Practical Legal Constraints for Cross-Border Investors
For investors, navigating USMCA protections requires early planning and sound legal preparation:
- Contract eligibility: To qualify under Annex 14‑E, the investment must be tied to a government contract in a covered sector.
- Timing: Claims must meet strict deadlines—four years for general claims, three for covered contracts—and, in many cases, require investors to litigate in domestic courts for 30 months before initiating arbitration.
- Jurisdiction: Canadian investors must rely on treaties like the CPTPP, while U.S. and Mexican investors should align their transactions to preserve treaty protections from the outset.
- Procedure vs. protection: Procedural hurdles—especially the 30-month rule—can undercut substantive rights, particularly in jurisdictions where courts are slow or politicized.
Legal and Policy Debate Around ISDS Reform
The USMCA’s streamlined ISDS framework shifts the balance toward state control—narrowing investor claims and broadening regulatory discretion. Protective carve-outs for health, safety, and environmental measures, along with stricter expropriation standards, mark a clear pivot from expansive investor rights to stronger public oversight.
Critics argue that procedural hurdles—especially the 30-month domestic litigation rule—can render treaty protections hollow. In jurisdictions plagued by delays or judicial bias, investors may be compelled to pursue remedies that offer no meaningful relief.
Conclusion: A Narrower Framework for Foreign Investment Protection
Chapter 14 of the USMCA marks a clear departure from NAFTA’s broad investor protections. What remains is a narrower, more conditional regime—particularly between the U.S. and Mexico. While key sectors still benefit from ISDS, investors must now navigate stricter procedural hurdles and structure deals with greater legal foresight. For cross-border capital, the era of automatic protections is over. Success under the USMCA starts with structuring investments on solid legal ground.
Frequently Asked Questions (FAQs)
1. What is Chapter 14 of the USMCA and how does it differ from NAFTA Chapter 11?
Chapter 14 of the USMCA narrows investor-state dispute settlement (ISDS) rights compared to NAFTA’s Chapter 11. It limits ISDS access to U.S.–Mexico disputes only, excludes Canada, and introduces stricter procedural requirements.
2. Can Canadian investors still file investment claims under the USMCA?
No. Canada opted out of USMCA’s ISDS system. Canadian investors must now use alternative agreements like the CPTPP to pursue investment arbitration.
3. What types of investments are covered under USMCA’s Annex 14‑E?
Annex 14‑E protects investments made under qualifying government contracts in five sectors: oil and gas, public electricity supply, telecommunications, transportation, and infrastructure management.
4. What is the 30-month litigation requirement under the USMCA?

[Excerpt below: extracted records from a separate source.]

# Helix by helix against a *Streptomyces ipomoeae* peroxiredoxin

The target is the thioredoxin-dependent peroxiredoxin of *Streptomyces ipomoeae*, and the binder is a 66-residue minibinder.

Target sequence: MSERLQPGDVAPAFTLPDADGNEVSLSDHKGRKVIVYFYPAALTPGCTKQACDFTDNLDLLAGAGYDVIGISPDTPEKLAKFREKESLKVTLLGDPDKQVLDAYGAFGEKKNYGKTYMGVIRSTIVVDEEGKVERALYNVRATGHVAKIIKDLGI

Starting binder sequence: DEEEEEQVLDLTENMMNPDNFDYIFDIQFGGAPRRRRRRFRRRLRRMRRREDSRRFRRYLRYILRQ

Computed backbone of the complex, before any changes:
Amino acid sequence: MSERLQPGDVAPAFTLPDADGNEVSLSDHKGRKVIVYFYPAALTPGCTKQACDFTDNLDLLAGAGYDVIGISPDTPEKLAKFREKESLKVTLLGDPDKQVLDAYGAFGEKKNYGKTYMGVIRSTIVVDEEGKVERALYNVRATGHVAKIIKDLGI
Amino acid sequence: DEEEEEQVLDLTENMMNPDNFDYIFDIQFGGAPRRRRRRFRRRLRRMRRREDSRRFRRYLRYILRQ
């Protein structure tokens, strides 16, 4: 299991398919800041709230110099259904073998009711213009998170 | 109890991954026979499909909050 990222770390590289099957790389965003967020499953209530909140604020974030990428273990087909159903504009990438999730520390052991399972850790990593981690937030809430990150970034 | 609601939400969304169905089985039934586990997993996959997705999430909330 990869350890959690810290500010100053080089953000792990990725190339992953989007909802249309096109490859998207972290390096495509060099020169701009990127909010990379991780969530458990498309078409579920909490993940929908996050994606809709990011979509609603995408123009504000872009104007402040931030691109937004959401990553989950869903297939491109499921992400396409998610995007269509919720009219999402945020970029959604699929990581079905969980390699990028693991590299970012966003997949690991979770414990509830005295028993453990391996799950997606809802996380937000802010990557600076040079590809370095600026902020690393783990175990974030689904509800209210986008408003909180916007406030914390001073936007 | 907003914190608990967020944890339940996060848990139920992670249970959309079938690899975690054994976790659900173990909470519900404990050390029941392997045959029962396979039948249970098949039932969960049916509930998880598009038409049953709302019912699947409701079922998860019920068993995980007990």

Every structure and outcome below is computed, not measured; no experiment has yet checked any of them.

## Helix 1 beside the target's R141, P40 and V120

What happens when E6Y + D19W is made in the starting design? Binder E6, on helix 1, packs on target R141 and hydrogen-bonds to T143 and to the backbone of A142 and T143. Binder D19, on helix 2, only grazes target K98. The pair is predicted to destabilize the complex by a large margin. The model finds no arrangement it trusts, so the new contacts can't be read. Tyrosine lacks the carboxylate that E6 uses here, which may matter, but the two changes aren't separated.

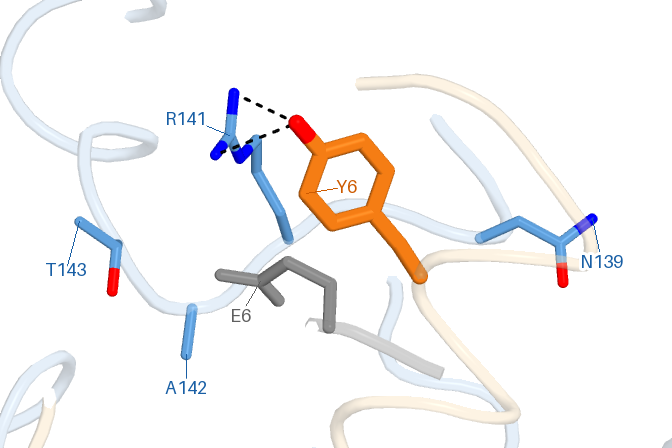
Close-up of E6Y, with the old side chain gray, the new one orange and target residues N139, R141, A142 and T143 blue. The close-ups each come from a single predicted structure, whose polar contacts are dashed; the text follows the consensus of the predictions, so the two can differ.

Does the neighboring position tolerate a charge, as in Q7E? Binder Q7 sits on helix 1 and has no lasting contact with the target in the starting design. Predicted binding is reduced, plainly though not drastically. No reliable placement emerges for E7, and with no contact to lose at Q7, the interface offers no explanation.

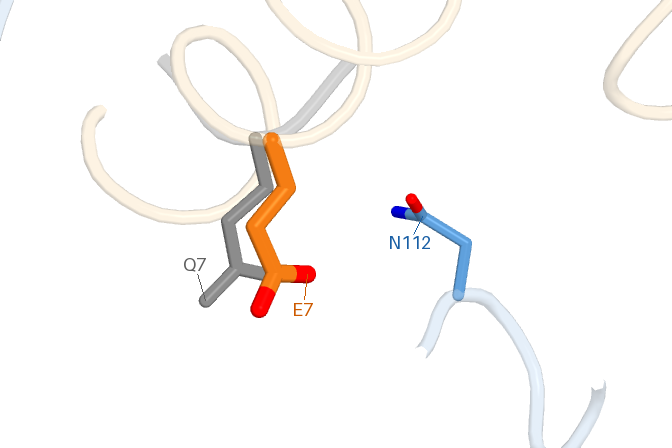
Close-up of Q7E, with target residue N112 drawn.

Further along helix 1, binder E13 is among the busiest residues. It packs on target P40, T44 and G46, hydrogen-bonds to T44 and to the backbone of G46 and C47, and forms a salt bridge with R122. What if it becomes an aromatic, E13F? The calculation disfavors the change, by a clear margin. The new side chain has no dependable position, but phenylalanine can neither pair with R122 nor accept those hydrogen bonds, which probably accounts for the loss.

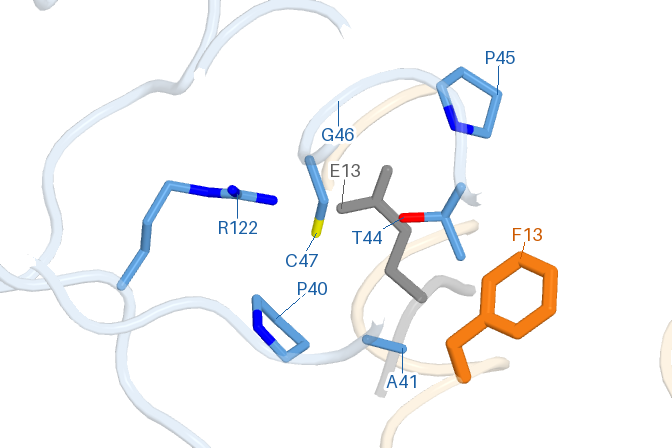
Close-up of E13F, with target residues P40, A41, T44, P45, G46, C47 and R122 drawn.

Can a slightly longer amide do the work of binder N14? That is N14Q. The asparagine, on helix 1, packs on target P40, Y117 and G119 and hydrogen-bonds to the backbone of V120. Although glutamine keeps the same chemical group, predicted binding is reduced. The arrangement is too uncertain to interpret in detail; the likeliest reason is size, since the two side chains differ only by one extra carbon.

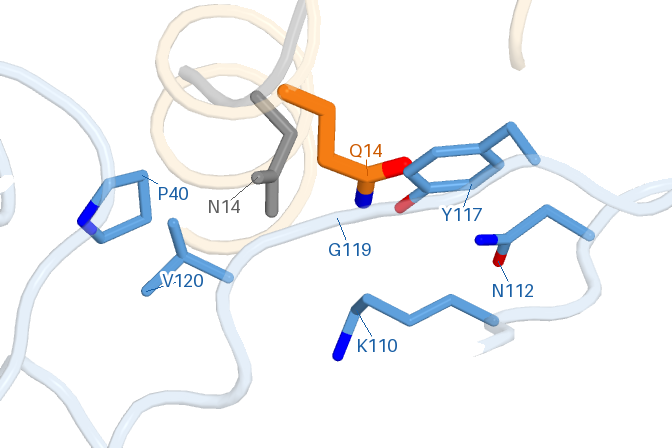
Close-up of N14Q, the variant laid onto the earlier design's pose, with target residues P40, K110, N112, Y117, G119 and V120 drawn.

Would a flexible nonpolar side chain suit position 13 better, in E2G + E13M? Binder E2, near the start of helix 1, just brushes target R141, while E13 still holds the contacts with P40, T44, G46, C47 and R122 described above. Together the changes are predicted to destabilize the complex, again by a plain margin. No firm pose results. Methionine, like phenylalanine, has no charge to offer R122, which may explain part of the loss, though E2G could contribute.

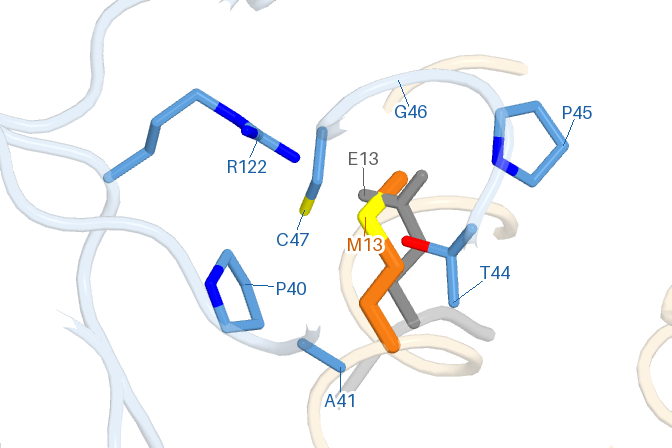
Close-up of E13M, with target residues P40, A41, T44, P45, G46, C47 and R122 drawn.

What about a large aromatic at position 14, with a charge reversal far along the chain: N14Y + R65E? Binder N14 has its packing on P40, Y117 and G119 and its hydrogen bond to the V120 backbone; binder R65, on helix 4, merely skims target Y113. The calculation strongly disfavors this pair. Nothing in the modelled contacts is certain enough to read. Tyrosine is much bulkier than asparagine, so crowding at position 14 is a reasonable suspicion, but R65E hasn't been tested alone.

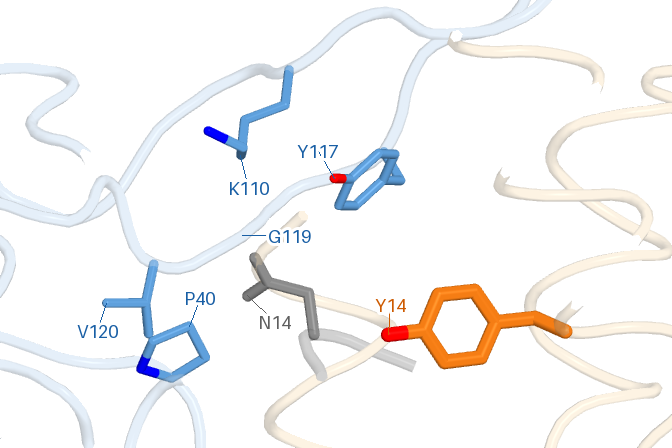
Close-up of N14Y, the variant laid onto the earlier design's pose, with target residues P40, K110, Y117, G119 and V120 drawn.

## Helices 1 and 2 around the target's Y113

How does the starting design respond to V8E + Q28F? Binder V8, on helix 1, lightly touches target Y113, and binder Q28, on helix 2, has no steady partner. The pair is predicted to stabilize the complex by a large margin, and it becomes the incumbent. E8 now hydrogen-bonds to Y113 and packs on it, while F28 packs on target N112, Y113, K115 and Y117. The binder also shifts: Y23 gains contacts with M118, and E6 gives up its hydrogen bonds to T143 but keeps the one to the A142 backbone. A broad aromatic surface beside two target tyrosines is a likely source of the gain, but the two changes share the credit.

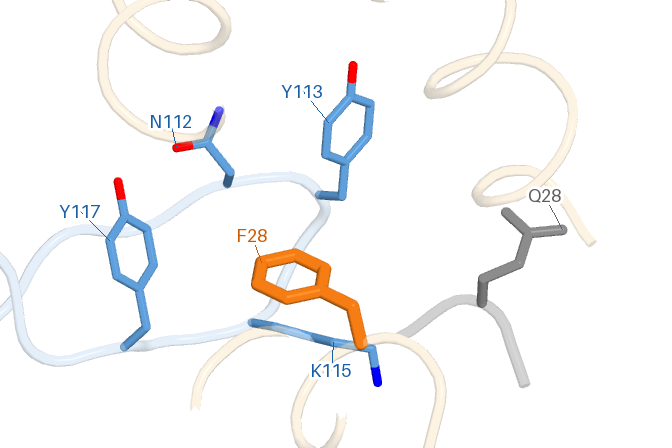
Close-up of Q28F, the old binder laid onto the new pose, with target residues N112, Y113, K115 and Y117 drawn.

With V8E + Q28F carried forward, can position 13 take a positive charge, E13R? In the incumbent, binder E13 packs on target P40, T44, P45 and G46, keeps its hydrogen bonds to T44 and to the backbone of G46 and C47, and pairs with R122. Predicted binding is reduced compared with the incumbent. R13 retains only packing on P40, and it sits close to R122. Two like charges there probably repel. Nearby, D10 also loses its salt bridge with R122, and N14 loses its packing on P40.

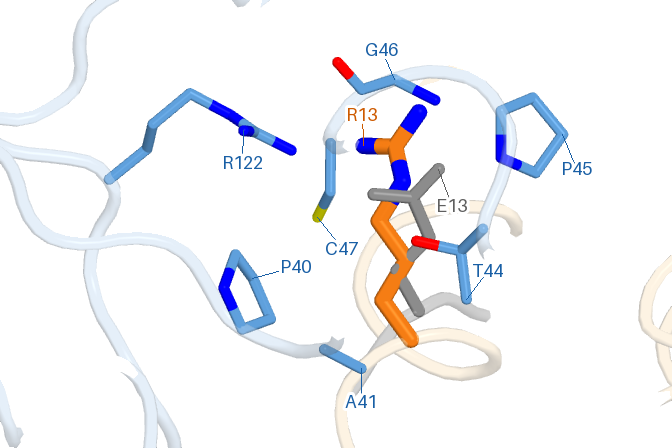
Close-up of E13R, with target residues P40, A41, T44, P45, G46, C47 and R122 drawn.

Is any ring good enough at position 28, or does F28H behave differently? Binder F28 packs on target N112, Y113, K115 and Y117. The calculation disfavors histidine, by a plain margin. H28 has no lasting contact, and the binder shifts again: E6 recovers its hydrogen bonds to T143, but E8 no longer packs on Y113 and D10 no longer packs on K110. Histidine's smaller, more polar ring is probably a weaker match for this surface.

For most claims under Annex 14‑D, investors must first pursue remedies in domestic courts for at least 30 months or secure a final judgment before initiating arbitration.
5. Are there any exceptions to the 30-month domestic litigation rule?
Yes. Claims under Annex 14‑E involving covered government contracts are exempt from the 30-month domestic litigation prerequisite.
6. What does “direct expropriation” mean in the context of the USMCA?
Direct expropriation occurs when a government seizes an investor’s property outright. The USMCA requires that such actions be compensated promptly and fairly, in accordance with international law.
7. What are performance requirements, and how are they treated under the USMCA?
Performance requirements are conditions placed on foreign investors—like using local inputs or exporting a fixed share of production. The USMCA generally prohibits these, but Annexes I and II allow carve-outs where countries choose to retain them.
8. How can investors protect their rights under the USMCA framework?
Foreign investors should ensure their projects are tied to eligible government contracts (where applicable), structure deals with legal foresight, and carefully monitor procedural deadlines to preserve arbitration rights.